Taze kurban etleri tüketilmeden önce, güvenli şekilde saklanması, etlerin ek yağ kullanmadan, kısık ateşte ve uzun sürede pişirilmesi gerekir. Etin uzun sürede pişmesi ve yumuşak kalabilmesi için düdüklü tencere seçim edilebilir. Keza eti pişirirken kızartma ve mangal gibi pişirme yöntemleri yerine yağsız tava, fırın veya sulu pişirme teknikleri kullanılmalıdır. Bu sayede beslenme öğesi kayıpları ve sağlıksız madde oluşumu önlenebilir. Eti pişirirken mangal tercih ediyorsanız, pişirilen et ve öteki besinlerle ateş arasında asgari 15-20 cm mesafe bulunmasına uyarı edin. Etler hızlı pişirildiğinde etin dış yüzeyi sertleşeceğinden, iç taraf pişmeyebilir. İyi pişirilmemiş et, besin güvenliği açısından tehlike yaratır. İyi ve dürüst yöntemlerle pişirilmiş kurban etleri yeşil salata, öteki koyu yeşil yapraklı sebzeler, yoğurt, tuzsuz ya da az tuz ayran ve kefirle tüketilebilir.
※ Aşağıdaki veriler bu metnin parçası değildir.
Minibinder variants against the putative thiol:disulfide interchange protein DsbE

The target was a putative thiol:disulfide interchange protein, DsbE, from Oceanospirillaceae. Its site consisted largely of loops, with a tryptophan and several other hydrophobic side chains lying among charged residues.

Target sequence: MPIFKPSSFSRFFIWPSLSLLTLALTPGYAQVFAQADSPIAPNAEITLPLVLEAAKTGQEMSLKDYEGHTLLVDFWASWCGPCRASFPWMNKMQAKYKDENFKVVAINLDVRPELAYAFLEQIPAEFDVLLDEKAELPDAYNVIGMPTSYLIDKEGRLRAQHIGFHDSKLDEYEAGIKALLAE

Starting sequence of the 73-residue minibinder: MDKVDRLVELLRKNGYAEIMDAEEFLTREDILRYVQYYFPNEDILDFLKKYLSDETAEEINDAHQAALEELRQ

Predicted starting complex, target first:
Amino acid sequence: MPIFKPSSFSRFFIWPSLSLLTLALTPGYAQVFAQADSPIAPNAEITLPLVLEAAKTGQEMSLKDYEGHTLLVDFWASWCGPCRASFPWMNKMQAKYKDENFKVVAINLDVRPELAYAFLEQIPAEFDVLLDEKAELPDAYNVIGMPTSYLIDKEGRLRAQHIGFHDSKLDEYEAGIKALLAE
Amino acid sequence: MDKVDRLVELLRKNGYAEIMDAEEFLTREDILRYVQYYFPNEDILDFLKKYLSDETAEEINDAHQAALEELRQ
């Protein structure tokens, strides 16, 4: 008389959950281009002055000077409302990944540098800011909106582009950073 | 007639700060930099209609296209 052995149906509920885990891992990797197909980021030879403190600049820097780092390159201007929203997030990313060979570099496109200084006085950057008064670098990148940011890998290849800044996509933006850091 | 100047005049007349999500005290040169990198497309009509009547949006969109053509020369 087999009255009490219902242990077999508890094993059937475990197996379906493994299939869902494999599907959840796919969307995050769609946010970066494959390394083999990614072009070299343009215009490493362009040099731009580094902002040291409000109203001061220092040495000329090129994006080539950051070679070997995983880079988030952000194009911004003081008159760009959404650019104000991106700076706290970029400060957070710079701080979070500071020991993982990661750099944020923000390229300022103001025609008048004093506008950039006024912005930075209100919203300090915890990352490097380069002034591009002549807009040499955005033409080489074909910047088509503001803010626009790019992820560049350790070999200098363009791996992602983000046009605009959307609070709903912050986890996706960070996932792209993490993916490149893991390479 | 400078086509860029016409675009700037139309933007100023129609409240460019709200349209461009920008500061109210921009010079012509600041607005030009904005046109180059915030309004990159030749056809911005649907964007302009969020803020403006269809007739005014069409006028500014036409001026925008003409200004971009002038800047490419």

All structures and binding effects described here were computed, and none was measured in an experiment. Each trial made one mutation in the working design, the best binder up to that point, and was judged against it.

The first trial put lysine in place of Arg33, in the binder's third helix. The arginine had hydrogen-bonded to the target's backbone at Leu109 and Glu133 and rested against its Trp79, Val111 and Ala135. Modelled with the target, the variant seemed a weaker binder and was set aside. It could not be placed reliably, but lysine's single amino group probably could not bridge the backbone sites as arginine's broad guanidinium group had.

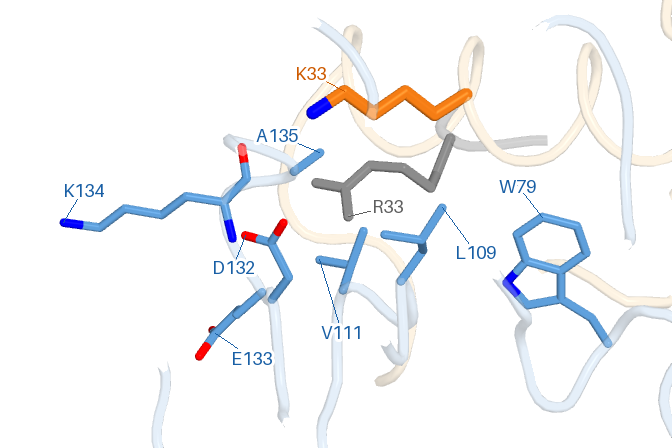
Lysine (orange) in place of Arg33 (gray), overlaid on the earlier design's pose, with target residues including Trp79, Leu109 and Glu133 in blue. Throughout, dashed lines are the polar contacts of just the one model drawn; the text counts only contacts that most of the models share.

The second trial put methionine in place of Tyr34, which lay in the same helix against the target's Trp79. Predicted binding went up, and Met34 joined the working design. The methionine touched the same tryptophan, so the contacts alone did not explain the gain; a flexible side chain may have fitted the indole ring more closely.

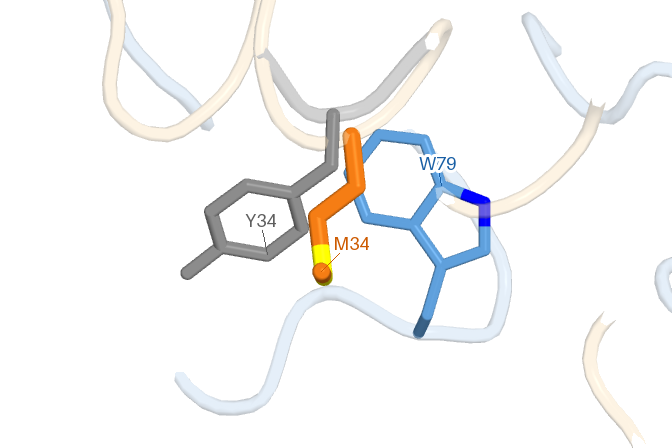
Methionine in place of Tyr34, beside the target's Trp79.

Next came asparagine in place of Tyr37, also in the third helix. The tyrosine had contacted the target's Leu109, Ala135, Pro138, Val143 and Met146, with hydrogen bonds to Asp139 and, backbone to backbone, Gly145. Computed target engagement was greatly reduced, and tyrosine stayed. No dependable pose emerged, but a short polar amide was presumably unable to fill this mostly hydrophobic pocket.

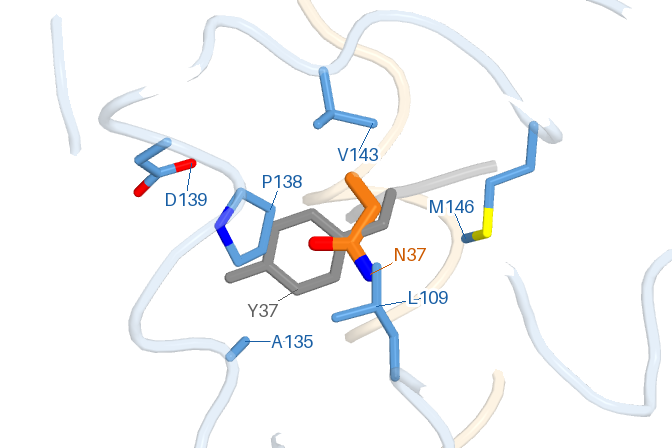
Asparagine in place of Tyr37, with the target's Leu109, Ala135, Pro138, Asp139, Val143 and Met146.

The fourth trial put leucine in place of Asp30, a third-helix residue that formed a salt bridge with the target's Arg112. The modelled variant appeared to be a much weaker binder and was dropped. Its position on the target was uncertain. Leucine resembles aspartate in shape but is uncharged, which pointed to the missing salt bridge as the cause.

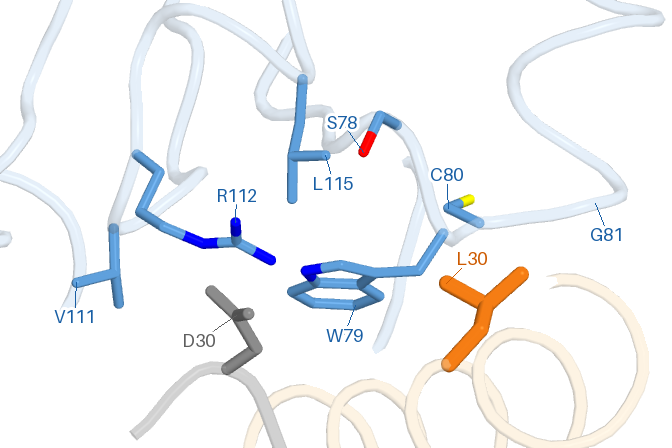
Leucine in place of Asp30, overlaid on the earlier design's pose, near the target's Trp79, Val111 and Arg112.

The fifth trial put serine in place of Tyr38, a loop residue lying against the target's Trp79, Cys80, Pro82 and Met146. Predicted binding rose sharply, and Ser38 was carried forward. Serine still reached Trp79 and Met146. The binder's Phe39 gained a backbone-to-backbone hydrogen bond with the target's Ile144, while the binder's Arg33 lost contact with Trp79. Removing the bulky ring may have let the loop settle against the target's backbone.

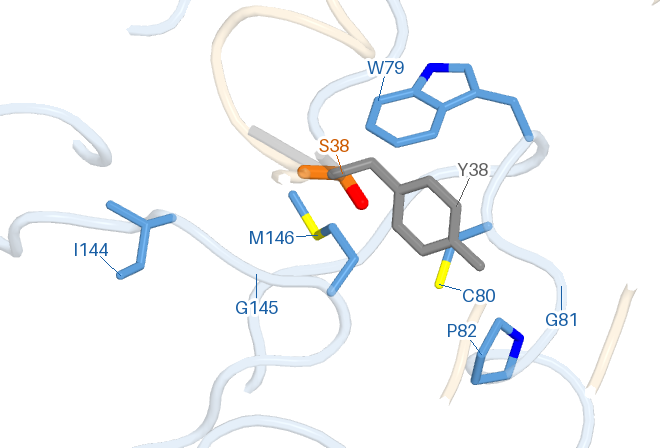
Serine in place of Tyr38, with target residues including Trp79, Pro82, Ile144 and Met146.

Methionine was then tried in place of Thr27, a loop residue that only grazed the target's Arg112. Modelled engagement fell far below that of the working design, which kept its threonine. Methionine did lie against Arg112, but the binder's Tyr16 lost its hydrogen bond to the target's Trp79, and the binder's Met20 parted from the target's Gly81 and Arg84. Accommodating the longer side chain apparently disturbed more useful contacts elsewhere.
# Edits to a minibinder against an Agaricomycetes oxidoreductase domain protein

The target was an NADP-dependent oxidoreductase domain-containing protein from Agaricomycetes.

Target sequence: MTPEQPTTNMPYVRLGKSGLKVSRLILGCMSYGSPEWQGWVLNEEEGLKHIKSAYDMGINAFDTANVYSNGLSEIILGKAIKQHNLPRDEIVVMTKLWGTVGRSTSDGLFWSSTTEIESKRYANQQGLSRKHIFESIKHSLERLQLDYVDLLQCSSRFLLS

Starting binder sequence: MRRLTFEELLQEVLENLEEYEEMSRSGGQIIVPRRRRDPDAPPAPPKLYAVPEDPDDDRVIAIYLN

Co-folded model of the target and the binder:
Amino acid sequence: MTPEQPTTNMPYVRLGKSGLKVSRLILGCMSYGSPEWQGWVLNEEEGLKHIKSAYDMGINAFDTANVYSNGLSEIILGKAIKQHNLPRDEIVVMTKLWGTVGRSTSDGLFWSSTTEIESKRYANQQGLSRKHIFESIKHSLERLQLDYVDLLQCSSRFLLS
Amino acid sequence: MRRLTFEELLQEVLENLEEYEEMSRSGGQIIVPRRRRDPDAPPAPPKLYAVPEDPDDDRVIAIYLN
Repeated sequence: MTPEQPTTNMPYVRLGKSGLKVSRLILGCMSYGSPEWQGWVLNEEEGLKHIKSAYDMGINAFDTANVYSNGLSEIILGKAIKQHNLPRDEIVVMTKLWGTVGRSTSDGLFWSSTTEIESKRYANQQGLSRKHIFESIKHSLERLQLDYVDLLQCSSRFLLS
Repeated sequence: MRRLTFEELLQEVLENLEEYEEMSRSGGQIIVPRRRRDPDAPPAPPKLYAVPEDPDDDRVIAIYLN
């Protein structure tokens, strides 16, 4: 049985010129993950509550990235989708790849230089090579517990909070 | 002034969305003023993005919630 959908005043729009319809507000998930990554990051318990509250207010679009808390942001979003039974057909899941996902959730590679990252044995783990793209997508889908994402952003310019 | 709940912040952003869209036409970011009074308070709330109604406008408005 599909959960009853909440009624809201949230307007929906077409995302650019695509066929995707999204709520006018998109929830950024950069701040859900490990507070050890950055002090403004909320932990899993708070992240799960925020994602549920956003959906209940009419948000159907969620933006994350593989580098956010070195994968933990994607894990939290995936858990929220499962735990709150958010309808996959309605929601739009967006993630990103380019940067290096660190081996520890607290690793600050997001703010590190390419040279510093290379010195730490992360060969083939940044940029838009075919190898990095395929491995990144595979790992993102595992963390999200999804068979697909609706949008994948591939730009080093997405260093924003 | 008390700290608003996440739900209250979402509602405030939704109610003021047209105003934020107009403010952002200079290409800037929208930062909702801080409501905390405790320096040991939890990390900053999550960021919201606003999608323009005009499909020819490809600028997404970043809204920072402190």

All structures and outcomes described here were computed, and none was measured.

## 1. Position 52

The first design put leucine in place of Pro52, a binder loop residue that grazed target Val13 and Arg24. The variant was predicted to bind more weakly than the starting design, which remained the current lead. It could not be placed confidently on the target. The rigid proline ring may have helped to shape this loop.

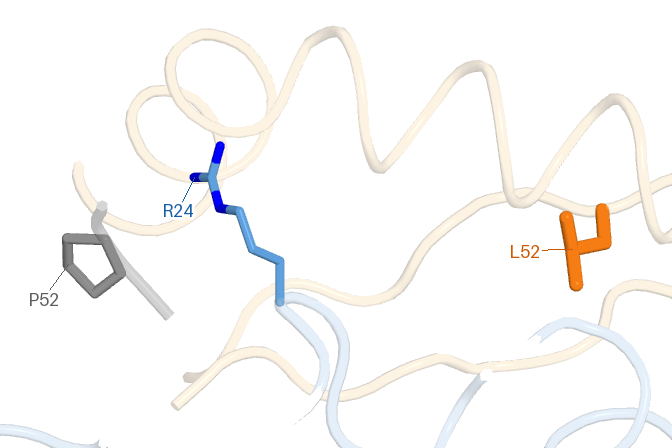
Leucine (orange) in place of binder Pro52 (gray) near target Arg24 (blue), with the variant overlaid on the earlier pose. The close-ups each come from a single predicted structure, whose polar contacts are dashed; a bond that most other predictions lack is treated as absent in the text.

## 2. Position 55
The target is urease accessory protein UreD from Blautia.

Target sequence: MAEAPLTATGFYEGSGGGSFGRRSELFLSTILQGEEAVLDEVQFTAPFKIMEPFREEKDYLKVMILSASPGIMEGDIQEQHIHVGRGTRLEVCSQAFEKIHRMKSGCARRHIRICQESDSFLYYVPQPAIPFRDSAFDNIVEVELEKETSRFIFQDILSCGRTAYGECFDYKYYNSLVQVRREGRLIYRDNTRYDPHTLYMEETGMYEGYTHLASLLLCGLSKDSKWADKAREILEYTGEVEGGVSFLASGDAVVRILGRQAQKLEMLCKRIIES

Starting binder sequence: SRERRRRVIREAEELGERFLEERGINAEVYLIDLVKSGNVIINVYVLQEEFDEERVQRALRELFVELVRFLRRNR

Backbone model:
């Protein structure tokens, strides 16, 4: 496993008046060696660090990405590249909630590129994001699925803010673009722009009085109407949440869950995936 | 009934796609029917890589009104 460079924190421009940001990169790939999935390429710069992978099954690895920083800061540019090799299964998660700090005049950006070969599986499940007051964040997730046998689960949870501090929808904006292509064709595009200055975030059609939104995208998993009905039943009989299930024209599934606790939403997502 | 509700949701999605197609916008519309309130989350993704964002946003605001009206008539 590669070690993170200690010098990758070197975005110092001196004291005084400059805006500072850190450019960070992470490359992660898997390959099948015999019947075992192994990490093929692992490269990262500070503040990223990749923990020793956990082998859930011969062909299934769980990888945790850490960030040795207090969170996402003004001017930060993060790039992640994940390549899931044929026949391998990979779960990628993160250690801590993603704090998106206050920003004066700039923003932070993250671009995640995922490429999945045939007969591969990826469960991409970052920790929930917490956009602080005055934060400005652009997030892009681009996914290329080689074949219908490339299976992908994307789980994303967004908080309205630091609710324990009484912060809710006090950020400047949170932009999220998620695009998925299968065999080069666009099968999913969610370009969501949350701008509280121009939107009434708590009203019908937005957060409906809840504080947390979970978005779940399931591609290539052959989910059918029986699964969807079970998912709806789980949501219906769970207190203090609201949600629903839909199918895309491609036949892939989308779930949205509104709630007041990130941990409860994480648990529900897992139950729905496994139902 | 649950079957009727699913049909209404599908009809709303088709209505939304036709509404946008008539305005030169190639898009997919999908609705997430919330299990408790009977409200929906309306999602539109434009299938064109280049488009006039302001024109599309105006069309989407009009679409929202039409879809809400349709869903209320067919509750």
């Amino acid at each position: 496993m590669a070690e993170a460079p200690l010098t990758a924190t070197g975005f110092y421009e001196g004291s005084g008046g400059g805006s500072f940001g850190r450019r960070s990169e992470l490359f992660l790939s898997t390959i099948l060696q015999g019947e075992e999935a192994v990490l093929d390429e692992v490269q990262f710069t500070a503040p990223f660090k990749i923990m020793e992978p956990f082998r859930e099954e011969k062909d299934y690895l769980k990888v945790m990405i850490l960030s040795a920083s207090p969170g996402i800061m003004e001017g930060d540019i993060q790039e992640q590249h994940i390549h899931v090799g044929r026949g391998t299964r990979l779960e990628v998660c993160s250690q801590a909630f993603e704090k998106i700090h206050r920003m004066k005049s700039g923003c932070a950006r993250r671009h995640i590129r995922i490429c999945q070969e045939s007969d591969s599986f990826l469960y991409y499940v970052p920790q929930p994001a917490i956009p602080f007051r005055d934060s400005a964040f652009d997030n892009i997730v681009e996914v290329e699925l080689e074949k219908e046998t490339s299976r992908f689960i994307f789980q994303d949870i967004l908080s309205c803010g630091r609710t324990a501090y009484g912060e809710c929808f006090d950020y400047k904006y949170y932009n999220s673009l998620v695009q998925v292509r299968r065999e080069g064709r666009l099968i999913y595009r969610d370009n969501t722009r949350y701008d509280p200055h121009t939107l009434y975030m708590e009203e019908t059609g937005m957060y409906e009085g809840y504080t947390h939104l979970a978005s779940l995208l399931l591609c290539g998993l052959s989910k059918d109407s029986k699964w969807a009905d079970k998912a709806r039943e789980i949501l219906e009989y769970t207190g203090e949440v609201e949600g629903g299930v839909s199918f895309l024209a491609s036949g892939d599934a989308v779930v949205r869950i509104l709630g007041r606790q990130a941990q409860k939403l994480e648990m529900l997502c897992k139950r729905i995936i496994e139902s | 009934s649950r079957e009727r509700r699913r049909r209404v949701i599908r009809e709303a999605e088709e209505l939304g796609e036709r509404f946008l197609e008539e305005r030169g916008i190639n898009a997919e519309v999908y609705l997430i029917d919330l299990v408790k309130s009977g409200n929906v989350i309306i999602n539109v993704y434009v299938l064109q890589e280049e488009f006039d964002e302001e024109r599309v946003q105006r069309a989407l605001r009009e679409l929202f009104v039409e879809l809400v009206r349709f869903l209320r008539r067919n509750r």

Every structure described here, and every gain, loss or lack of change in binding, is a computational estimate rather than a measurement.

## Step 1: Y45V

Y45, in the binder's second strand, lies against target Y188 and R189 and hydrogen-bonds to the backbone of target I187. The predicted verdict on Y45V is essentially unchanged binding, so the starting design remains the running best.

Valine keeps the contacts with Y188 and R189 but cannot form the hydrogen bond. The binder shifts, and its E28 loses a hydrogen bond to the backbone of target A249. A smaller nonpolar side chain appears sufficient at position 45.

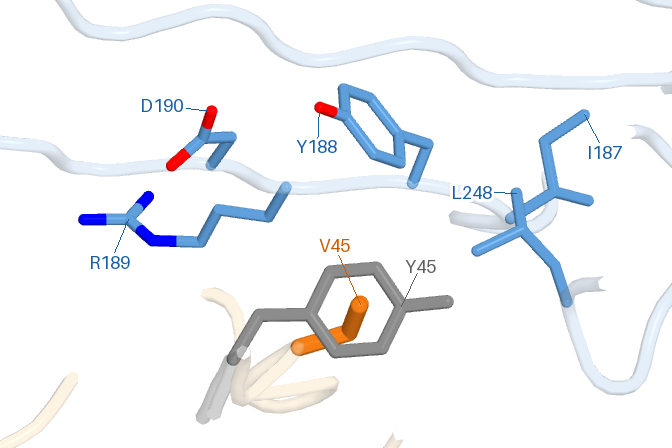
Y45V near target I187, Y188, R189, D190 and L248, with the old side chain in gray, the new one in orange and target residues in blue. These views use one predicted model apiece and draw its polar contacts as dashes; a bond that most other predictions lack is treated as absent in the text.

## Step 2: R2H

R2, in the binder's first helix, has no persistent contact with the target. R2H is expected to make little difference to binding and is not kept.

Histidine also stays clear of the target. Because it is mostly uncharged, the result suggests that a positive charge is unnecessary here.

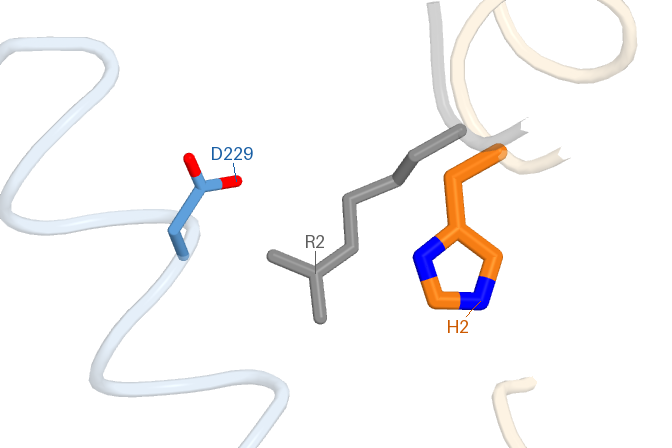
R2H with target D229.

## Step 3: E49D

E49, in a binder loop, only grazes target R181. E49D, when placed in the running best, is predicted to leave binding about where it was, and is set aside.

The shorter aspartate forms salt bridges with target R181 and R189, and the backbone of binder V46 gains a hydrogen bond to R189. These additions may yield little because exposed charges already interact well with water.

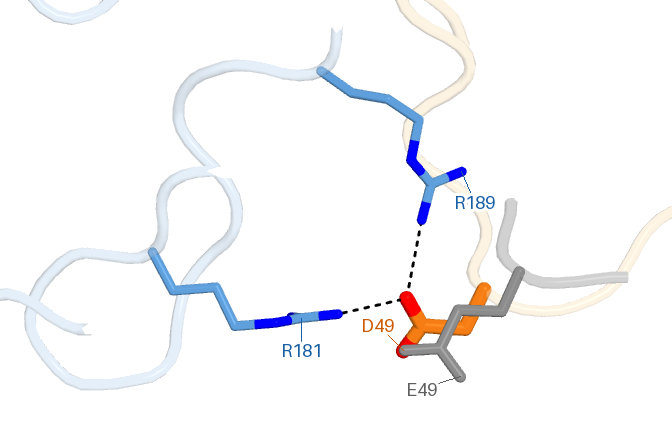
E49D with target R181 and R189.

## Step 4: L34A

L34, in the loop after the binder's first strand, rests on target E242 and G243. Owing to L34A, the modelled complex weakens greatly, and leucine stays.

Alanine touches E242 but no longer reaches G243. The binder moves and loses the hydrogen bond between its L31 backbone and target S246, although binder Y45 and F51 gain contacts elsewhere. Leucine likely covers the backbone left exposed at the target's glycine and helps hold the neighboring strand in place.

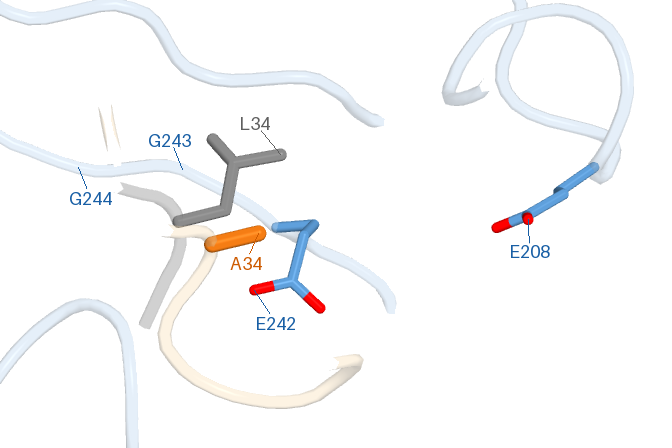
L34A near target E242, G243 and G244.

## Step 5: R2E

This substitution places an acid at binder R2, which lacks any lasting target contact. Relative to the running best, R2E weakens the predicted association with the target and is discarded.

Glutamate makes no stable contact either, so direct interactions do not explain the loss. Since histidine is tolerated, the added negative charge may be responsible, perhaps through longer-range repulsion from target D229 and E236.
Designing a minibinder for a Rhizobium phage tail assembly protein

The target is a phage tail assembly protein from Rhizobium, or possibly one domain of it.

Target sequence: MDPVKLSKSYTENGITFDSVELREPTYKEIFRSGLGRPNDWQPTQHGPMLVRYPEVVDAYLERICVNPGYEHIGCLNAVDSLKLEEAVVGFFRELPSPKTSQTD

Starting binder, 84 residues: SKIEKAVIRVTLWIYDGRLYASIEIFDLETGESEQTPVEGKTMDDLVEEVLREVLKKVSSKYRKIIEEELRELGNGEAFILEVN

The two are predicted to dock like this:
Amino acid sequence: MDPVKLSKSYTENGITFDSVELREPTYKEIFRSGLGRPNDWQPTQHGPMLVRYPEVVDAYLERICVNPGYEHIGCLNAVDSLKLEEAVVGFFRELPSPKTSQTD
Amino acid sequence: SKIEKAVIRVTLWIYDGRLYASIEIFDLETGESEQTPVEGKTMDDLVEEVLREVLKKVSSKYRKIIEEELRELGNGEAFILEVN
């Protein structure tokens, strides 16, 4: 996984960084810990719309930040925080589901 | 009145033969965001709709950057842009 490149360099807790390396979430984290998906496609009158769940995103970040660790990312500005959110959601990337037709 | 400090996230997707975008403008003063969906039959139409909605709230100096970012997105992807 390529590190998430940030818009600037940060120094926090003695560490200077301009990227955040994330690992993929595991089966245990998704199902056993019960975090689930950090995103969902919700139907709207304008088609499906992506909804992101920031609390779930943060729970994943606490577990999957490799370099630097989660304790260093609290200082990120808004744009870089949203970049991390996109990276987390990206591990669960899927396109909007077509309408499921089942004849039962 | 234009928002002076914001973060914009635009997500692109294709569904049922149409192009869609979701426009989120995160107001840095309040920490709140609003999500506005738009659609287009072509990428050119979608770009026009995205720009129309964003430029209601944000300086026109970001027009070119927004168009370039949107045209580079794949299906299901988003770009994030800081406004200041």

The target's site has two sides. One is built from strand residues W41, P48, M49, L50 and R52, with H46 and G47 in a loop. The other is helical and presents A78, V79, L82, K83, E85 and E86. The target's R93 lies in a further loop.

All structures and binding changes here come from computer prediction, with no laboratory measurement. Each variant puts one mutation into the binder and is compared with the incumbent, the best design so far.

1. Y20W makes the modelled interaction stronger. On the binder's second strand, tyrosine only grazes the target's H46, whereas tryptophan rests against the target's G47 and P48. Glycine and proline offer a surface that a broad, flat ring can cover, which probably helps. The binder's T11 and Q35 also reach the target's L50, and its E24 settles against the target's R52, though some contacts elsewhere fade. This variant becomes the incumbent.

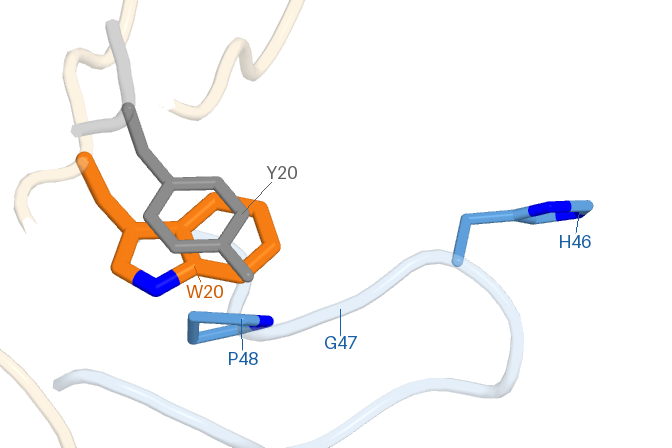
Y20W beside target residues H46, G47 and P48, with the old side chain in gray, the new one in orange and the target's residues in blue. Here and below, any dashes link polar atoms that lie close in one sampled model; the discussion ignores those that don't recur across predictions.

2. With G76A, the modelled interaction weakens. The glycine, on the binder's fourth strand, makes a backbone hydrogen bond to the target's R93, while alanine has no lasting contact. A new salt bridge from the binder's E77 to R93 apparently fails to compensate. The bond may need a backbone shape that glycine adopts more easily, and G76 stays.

BAYRAMDA NASIL BESLENMELİ?
Zengin bayram kahvaltılarında, tükettiğiniz porsiyonlara uyarı edebilir, kızartma ve tuz içeriği yüksek besinlerden kaçınabilirsiniz. Yumurta, peynir, süt gibi protein kaynaklarının yanına tam tahıllı ekmeğe, söğüş ve tuzsuz sebzelere, küçük miktarlarda eksik yağlı poğaça ve böreklere de yer verebilirsiniz. Özenle hazırlanmış bayram sofralarında yer alan çok dağıtılmış yiyecekler de pozitif tüketime yol açabilir. Eksik bir çorba ile yemeğe başlayarak, hafif bir ara sıcak ve esas yemekle devam ederek, fazla tuz ve kızartılmış yiyeceklerden kaçınabilirsiniz. Bayram sofrasında ayrı beslenme gruplarından hazırlanan yemekleri tüketerek enerji alımınızı da dengeleyebilirsiniz. Kurban Bayramı ’nda gelişen et tüketimine yan olarak, sodyum alımı buna ast olarak da su/akıcı ihtiyacı da artabilir. Bayram boyunca günde 1.5-2 litre bir diğer deyişle 6-8 su bardağı su tüketmeye özen gösterin.